Given entries Block Start

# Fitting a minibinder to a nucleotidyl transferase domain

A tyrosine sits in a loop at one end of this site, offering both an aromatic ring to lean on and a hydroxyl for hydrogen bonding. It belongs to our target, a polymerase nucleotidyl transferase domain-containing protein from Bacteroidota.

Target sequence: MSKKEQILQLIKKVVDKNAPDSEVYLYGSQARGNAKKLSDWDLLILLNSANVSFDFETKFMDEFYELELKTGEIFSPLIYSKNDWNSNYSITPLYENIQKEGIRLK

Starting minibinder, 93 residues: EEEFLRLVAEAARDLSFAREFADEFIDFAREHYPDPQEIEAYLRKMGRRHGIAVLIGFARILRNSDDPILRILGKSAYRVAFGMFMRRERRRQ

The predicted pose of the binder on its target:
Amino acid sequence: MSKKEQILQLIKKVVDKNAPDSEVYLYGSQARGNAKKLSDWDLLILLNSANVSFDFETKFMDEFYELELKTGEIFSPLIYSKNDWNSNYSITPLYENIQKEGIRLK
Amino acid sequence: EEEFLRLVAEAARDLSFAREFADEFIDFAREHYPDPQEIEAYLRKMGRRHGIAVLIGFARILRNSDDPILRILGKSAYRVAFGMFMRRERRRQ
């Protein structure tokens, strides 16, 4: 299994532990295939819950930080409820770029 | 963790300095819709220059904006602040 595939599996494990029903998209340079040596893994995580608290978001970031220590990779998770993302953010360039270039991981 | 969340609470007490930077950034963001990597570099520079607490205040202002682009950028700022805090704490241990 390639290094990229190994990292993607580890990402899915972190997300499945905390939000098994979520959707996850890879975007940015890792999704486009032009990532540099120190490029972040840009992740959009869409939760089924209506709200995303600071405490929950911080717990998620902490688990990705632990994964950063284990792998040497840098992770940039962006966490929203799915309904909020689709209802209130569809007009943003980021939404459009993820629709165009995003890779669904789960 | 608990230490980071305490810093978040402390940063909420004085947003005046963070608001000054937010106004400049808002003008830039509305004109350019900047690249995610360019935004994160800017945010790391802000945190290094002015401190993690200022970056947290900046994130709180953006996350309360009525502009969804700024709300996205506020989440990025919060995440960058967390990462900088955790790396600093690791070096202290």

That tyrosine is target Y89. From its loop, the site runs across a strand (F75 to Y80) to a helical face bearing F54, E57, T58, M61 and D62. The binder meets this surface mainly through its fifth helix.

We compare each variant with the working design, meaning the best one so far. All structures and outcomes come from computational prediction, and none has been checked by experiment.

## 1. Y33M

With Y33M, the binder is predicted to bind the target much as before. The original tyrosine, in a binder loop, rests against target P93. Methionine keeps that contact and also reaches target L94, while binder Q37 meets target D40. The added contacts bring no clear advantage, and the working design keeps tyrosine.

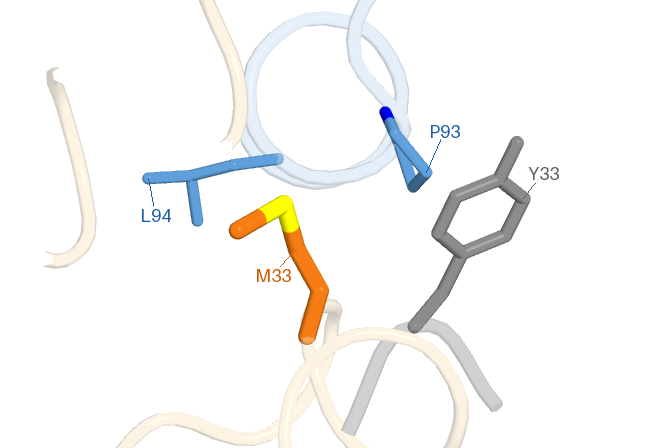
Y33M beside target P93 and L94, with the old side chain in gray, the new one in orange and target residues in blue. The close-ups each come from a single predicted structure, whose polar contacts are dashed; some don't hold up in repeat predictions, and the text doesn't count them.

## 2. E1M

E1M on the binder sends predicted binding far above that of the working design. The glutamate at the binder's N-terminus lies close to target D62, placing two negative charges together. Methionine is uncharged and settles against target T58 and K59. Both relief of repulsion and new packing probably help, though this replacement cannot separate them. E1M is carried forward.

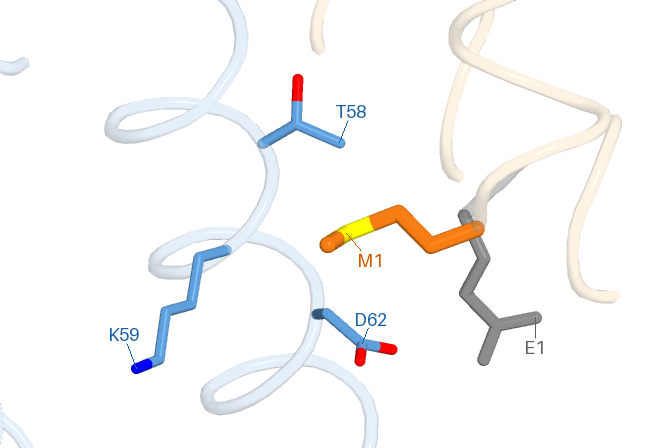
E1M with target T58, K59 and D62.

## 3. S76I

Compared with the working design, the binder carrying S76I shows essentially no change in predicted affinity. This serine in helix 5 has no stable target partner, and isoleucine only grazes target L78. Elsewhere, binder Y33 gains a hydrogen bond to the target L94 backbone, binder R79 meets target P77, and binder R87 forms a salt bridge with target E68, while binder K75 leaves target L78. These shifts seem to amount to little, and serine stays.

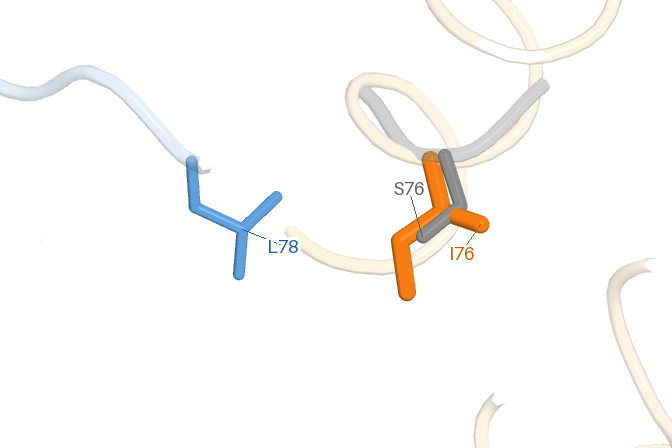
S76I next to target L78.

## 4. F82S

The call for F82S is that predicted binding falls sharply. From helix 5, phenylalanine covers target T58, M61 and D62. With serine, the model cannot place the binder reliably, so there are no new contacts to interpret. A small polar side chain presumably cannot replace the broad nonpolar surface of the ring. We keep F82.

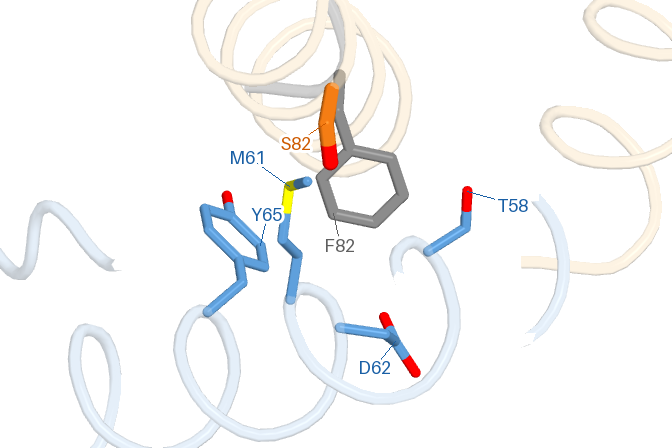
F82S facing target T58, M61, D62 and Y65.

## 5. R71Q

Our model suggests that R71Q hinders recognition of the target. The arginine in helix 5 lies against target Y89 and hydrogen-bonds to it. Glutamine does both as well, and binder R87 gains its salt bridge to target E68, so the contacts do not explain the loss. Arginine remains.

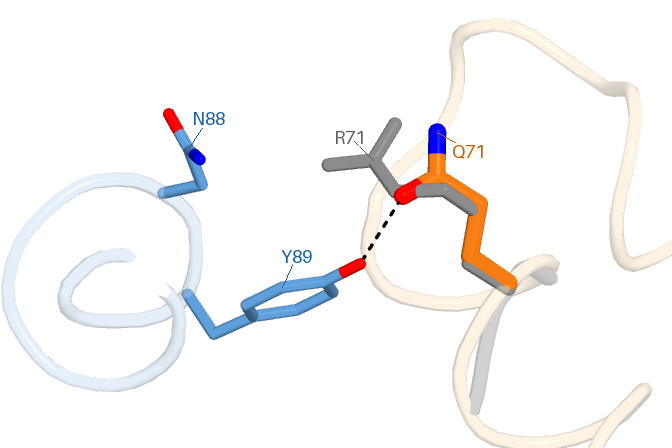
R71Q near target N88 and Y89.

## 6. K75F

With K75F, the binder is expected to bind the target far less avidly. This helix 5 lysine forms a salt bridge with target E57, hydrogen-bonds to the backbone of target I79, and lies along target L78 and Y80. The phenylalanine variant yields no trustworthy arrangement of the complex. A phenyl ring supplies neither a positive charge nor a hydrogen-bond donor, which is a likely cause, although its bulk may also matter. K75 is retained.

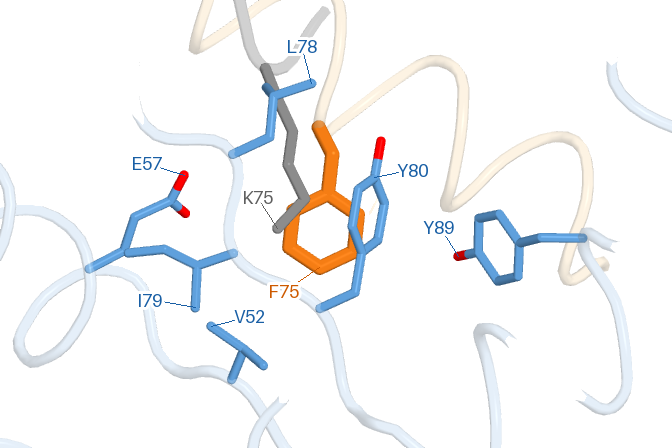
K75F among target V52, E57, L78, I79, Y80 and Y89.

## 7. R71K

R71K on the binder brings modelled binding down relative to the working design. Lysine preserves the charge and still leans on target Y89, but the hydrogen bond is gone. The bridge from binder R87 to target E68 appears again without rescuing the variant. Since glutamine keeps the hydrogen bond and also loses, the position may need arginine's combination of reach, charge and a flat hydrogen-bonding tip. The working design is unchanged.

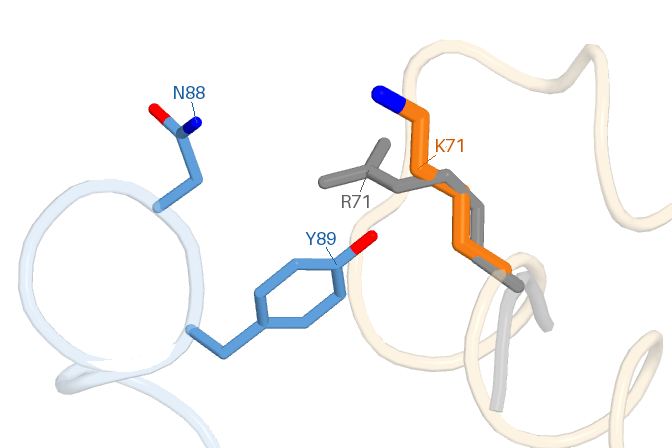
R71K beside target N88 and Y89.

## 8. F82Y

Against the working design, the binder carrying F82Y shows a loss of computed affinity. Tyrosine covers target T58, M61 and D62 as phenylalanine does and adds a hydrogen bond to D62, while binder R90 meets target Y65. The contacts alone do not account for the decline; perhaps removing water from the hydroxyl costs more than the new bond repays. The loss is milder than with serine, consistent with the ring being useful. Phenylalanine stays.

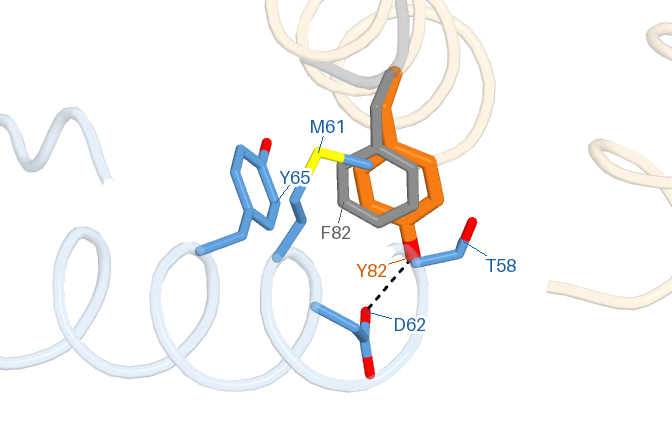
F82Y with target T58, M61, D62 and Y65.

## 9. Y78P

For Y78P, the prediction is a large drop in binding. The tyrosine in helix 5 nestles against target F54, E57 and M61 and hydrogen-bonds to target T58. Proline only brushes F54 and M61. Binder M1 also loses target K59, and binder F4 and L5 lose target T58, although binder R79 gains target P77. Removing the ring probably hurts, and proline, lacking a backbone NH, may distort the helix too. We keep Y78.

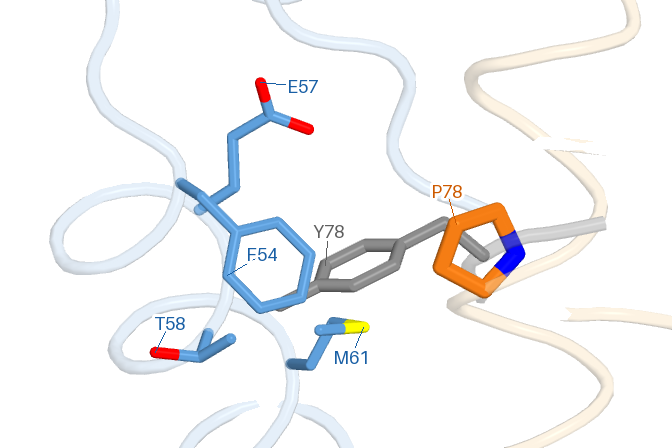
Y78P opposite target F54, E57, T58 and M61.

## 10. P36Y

Given entries Block End

=== Task item ===
Please tally the lines of the material that contain the word "domain", then give the total alone.

=== Answer space ===
2